■ THE PROBLEM
Beginning at the line that contains "Arg3 to Lys, with", reproduce every line to the end of the material without changing any of them.

■ SUPPLIED DATA

+ + + + +

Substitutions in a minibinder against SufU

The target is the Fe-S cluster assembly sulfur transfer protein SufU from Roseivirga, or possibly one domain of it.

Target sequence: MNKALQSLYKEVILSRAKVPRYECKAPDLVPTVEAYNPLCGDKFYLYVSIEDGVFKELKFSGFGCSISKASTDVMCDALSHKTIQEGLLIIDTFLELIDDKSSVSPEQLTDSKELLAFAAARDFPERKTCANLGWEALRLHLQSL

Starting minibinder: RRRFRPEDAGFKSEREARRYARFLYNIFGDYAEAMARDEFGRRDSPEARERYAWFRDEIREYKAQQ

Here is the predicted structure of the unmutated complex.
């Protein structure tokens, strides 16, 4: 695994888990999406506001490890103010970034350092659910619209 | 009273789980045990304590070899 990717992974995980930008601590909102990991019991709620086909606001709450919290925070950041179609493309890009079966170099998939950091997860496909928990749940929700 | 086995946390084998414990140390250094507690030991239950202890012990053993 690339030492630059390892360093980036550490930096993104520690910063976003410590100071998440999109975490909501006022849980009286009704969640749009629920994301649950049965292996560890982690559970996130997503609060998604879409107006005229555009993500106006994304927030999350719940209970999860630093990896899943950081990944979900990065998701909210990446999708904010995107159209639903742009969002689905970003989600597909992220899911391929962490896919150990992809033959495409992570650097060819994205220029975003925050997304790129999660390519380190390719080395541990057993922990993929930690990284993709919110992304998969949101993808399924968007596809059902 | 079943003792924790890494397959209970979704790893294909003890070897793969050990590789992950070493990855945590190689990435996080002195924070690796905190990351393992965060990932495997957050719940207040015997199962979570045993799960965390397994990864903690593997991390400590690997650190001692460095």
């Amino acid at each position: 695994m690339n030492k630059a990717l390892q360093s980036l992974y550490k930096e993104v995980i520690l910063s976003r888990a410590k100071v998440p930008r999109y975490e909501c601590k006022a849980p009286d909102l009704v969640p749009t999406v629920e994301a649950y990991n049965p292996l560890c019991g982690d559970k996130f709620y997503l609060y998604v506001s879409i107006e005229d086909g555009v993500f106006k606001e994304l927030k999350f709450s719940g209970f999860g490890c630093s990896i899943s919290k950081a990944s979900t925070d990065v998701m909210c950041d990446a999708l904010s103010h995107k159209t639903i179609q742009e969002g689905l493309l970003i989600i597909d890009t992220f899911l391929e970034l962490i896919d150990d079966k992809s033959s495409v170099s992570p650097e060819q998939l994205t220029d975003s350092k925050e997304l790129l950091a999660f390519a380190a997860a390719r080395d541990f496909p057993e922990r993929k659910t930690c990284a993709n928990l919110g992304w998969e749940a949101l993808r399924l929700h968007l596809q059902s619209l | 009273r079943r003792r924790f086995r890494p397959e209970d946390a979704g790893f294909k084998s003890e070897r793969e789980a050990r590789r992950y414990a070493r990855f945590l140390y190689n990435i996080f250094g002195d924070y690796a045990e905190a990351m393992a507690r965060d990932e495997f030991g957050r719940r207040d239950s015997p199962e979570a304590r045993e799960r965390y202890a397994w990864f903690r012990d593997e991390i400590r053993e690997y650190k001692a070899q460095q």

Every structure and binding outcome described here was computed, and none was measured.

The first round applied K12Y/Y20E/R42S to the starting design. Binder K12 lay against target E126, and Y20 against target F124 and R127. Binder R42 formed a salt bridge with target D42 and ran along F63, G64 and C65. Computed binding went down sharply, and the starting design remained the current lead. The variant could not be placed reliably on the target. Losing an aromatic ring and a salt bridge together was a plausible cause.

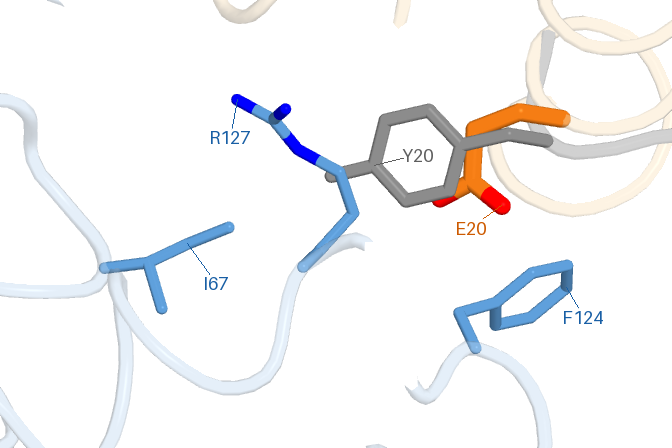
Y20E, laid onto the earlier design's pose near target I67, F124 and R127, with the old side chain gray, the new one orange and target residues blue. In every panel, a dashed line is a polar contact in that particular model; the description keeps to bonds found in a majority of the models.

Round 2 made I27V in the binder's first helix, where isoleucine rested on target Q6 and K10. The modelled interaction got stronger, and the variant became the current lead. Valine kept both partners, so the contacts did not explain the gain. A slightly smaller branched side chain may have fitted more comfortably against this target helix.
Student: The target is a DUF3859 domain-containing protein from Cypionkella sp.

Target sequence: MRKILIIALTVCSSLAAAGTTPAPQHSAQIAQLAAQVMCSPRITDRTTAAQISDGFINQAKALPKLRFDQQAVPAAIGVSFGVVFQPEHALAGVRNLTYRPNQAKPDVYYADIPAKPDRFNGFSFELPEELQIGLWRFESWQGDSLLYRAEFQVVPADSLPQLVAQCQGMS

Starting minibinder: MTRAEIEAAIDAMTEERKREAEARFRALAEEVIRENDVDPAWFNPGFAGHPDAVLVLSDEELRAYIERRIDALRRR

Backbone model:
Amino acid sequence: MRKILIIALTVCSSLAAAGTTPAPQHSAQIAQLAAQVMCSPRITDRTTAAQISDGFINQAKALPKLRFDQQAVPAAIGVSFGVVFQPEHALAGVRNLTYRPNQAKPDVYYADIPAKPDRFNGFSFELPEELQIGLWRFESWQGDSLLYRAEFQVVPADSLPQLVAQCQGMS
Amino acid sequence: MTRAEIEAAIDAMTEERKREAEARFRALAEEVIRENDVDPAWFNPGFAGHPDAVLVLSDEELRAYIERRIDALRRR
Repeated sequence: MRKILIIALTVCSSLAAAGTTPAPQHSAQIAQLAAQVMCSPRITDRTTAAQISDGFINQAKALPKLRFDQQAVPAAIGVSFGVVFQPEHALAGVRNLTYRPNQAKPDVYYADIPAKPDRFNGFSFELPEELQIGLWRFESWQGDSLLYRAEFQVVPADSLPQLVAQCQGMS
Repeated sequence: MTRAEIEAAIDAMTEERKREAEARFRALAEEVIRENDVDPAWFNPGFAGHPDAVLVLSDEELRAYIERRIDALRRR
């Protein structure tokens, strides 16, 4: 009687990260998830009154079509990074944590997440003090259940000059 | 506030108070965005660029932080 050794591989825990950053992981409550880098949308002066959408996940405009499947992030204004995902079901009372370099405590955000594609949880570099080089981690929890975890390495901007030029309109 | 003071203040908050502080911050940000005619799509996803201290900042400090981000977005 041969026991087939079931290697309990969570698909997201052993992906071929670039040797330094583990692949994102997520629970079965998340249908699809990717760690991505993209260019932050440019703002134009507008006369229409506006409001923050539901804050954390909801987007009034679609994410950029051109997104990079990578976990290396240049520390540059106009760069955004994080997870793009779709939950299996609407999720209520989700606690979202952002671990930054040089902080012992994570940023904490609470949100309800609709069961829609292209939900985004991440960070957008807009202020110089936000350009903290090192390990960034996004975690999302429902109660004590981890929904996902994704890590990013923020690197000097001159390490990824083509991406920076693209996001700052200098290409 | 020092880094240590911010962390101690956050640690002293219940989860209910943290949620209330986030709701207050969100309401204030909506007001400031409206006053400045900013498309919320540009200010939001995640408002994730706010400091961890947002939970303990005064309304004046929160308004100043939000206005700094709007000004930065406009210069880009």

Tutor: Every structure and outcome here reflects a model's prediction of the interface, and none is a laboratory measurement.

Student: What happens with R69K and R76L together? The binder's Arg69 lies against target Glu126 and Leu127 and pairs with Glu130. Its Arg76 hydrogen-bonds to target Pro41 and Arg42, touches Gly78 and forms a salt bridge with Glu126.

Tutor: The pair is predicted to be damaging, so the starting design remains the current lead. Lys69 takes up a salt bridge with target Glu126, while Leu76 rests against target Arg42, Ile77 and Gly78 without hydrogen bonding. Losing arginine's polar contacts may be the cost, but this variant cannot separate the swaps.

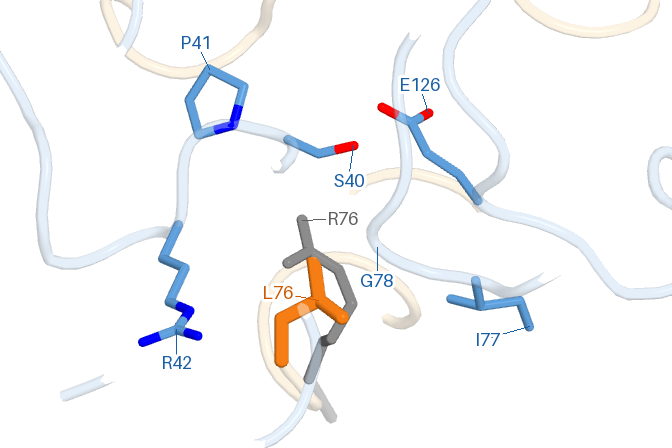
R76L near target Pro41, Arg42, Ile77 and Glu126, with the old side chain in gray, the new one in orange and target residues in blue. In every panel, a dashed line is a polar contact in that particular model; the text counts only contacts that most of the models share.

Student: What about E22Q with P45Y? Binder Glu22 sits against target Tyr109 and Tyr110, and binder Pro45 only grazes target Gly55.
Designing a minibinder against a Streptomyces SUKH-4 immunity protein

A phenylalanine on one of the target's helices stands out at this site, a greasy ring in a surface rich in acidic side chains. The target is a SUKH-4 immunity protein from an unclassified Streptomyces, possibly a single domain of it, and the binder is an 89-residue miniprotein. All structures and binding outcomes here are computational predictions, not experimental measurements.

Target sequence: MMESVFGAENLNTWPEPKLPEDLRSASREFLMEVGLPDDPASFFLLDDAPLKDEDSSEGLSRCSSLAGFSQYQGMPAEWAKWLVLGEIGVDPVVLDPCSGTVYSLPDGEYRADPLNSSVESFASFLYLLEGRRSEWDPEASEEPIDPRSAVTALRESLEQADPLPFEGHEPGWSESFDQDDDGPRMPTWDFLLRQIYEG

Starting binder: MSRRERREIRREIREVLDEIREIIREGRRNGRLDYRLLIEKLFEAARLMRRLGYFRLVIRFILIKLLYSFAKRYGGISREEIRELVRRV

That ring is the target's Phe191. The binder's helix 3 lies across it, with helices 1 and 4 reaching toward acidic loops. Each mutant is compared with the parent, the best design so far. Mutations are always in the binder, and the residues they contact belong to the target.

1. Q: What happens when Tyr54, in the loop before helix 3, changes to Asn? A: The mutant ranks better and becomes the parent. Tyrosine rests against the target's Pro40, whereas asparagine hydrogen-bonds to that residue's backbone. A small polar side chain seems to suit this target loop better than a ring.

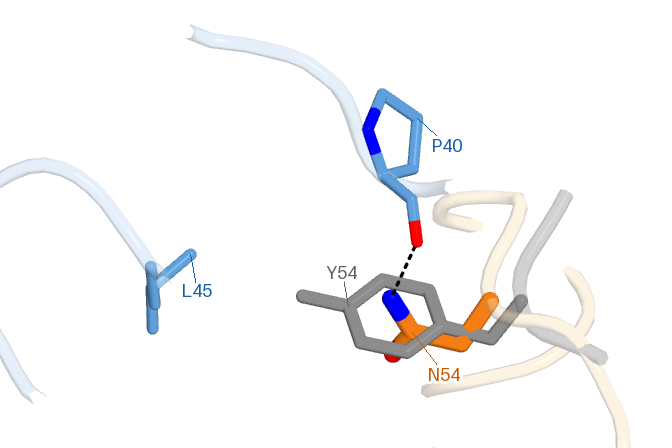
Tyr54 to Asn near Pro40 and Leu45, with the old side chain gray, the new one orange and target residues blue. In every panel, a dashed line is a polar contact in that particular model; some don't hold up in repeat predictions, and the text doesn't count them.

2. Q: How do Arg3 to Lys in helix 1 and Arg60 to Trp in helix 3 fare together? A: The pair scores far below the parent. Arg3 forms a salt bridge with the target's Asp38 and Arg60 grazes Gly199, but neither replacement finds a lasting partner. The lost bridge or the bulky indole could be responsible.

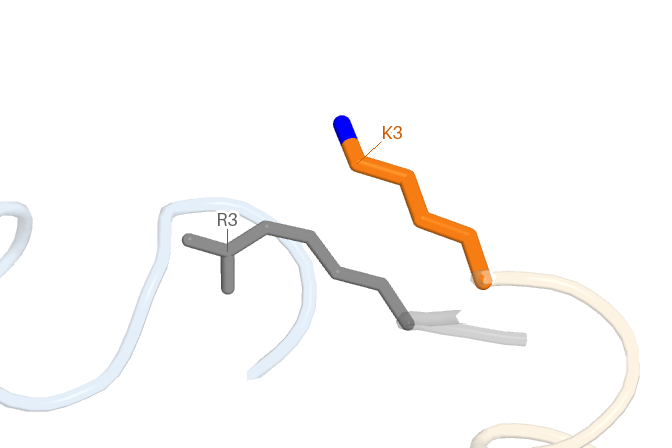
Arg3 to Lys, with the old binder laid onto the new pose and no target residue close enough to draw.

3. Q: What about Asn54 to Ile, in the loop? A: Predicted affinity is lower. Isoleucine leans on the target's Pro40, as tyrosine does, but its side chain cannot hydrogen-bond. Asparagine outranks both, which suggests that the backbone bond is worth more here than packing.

+ + + + +

■ PROBLEM SOLUTION
Arg3 to Lys, with the old binder laid onto the new pose and no target residue close enough to draw.

3. Q: What about Asn54 to Ile, in the loop? A: Predicted affinity is lower. Isoleucine leans on the target's Pro40, as tyrosine does, but its side chain cannot hydrogen-bond. Asparagine outranks both, which suggests that the backbone bond is worth more here than packing.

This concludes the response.